* _YOUR INSTRUCTIONS_
Without the pictures, output the records below exactly as they are.

*** RECORDS FOR PROCESSING

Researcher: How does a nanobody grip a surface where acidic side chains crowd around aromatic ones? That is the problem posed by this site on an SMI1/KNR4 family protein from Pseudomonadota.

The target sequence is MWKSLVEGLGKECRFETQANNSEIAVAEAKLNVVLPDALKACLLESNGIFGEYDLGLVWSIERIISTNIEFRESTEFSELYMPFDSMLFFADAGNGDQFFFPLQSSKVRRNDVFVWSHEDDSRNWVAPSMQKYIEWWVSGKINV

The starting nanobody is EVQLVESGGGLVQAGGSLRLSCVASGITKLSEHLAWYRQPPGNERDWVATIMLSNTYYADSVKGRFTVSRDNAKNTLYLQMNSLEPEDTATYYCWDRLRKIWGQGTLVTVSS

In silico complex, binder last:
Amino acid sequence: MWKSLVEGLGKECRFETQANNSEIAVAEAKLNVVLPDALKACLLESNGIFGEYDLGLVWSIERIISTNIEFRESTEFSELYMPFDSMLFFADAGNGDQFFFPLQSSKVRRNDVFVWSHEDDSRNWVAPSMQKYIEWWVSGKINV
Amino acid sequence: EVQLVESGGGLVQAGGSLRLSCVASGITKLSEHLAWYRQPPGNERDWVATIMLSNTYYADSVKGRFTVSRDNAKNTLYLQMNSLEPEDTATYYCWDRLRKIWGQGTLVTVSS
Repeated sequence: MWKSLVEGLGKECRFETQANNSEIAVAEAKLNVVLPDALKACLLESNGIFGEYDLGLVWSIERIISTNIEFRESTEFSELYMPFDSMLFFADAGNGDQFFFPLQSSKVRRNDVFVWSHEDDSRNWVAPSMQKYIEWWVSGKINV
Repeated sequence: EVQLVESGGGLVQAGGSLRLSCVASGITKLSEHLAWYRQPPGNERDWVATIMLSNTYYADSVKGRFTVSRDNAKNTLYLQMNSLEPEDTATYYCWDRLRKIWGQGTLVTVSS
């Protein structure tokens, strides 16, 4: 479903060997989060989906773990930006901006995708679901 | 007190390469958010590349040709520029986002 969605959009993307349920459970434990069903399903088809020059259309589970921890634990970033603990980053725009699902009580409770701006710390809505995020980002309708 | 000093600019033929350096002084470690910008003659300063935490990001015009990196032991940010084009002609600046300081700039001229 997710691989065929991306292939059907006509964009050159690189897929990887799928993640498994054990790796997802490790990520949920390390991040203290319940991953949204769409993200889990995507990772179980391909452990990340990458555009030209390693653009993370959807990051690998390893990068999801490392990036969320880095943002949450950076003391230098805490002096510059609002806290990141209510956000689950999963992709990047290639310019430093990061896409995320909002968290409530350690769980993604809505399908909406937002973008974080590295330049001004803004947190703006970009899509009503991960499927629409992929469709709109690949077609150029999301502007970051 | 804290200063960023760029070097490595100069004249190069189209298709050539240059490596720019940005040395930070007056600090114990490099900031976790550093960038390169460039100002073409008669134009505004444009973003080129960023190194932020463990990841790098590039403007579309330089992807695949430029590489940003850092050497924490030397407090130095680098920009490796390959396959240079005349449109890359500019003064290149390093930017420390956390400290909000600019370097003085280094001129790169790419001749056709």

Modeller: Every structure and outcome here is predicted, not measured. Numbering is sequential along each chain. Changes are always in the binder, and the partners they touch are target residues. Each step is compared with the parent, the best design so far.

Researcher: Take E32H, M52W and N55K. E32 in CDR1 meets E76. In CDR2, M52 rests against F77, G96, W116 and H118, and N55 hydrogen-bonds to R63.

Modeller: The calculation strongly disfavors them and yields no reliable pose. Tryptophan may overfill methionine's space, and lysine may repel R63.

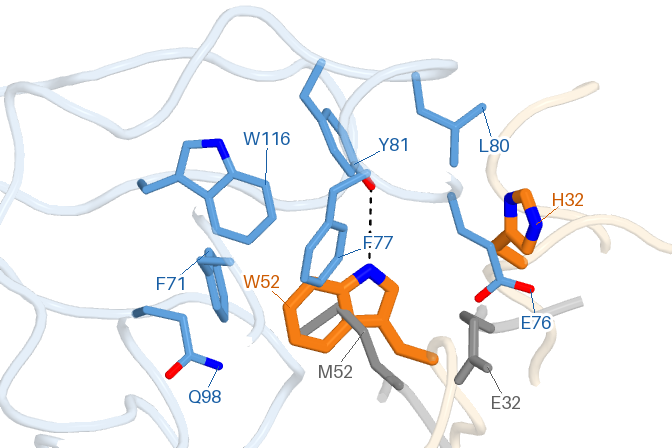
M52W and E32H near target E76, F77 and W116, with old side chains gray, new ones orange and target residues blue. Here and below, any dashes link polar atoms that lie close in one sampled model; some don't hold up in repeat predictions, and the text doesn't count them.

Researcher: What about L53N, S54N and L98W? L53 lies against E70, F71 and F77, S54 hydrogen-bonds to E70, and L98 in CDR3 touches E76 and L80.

******

* _OUTPUT OF THE TASK_
Researcher: How does a nanobody grip a surface where acidic side chains crowd around aromatic ones? That is the problem posed by this site on an SMI1/KNR4 family protein from Pseudomonadota.

The target sequence is MWKSLVEGLGKECRFETQANNSEIAVAEAKLNVVLPDALKACLLESNGIFGEYDLGLVWSIERIISTNIEFRESTEFSELYMPFDSMLFFADAGNGDQFFFPLQSSKVRRNDVFVWSHEDDSRNWVAPSMQKYIEWWVSGKINV

The starting nanobody is EVQLVESGGGLVQAGGSLRLSCVASGITKLSEHLAWYRQPPGNERDWVATIMLSNTYYADSVKGRFTVSRDNAKNTLYLQMNSLEPEDTATYYCWDRLRKIWGQGTLVTVSS

In silico complex, binder last:
Amino acid sequence: MWKSLVEGLGKECRFETQANNSEIAVAEAKLNVVLPDALKACLLESNGIFGEYDLGLVWSIERIISTNIEFRESTEFSELYMPFDSMLFFADAGNGDQFFFPLQSSKVRRNDVFVWSHEDDSRNWVAPSMQKYIEWWVSGKINV
Amino acid sequence: EVQLVESGGGLVQAGGSLRLSCVASGITKLSEHLAWYRQPPGNERDWVATIMLSNTYYADSVKGRFTVSRDNAKNTLYLQMNSLEPEDTATYYCWDRLRKIWGQGTLVTVSS
Repeated sequence: MWKSLVEGLGKECRFETQANNSEIAVAEAKLNVVLPDALKACLLESNGIFGEYDLGLVWSIERIISTNIEFRESTEFSELYMPFDSMLFFADAGNGDQFFFPLQSSKVRRNDVFVWSHEDDSRNWVAPSMQKYIEWWVSGKINV
Repeated sequence: EVQLVESGGGLVQAGGSLRLSCVASGITKLSEHLAWYRQPPGNERDWVATIMLSNTYYADSVKGRFTVSRDNAKNTLYLQMNSLEPEDTATYYCWDRLRKIWGQGTLVTVSS
């Protein structure tokens, strides 16, 4: 479903060997989060989906773990930006901006995708679901 | 007190390469958010590349040709520029986002 969605959009993307349920459970434990069903399903088809020059259309589970921890634990970033603990980053725009699902009580409770701006710390809505995020980002309708 | 000093600019033929350096002084470690910008003659300063935490990001015009990196032991940010084009002609600046300081700039001229 997710691989065929991306292939059907006509964009050159690189897929990887799928993640498994054990790796997802490790990520949920390390991040203290319940991953949204769409993200889990995507990772179980391909452990990340990458555009030209390693653009993370959807990051690998390893990068999801490392990036969320880095943002949450950076003391230098805490002096510059609002806290990141209510956000689950999963992709990047290639310019430093990061896409995320909002968290409530350690769980993604809505399908909406937002973008974080590295330049001004803004947190703006970009899509009503991960499927629409992929469709709109690949077609150029999301502007970051 | 804290200063960023760029070097490595100069004249190069189209298709050539240059490596720019940005040395930070007056600090114990490099900031976790550093960038390169460039100002073409008669134009505004444009973003080129960023190194932020463990990841790098590039403007579309330089992807695949430029590489940003850092050497924490030397407090130095680098920009490796390959396959240079005349449109890359500019003064290149390093930017420390956390400290909000600019370097003085280094001129790169790419001749056709």

Modeller: Every structure and outcome here is predicted, not measured. Numbering is sequential along each chain. Changes are always in the binder, and the partners they touch are target residues. Each step is compared with the parent, the best design so far.

Researcher: Take E32H, M52W and N55K. E32 in CDR1 meets E76. In CDR2, M52 rests against F77, G96, W116 and H118, and N55 hydrogen-bonds to R63.

Modeller: The calculation strongly disfavors them and yields no reliable pose. Tryptophan may overfill methionine's space, and lysine may repel R63.

M52W and E32H near target E76, F77 and W116, with old side chains gray, new ones orange and target residues blue. Here and below, any dashes link polar atoms that lie close in one sampled model; some don't hold up in repeat predictions, and the text doesn't count them.

Researcher: What about L53N, S54N and L98W? L53 lies against E70, F71 and F77, S54 hydrogen-bonds to E70, and L98 in CDR3 touches E76 and L80.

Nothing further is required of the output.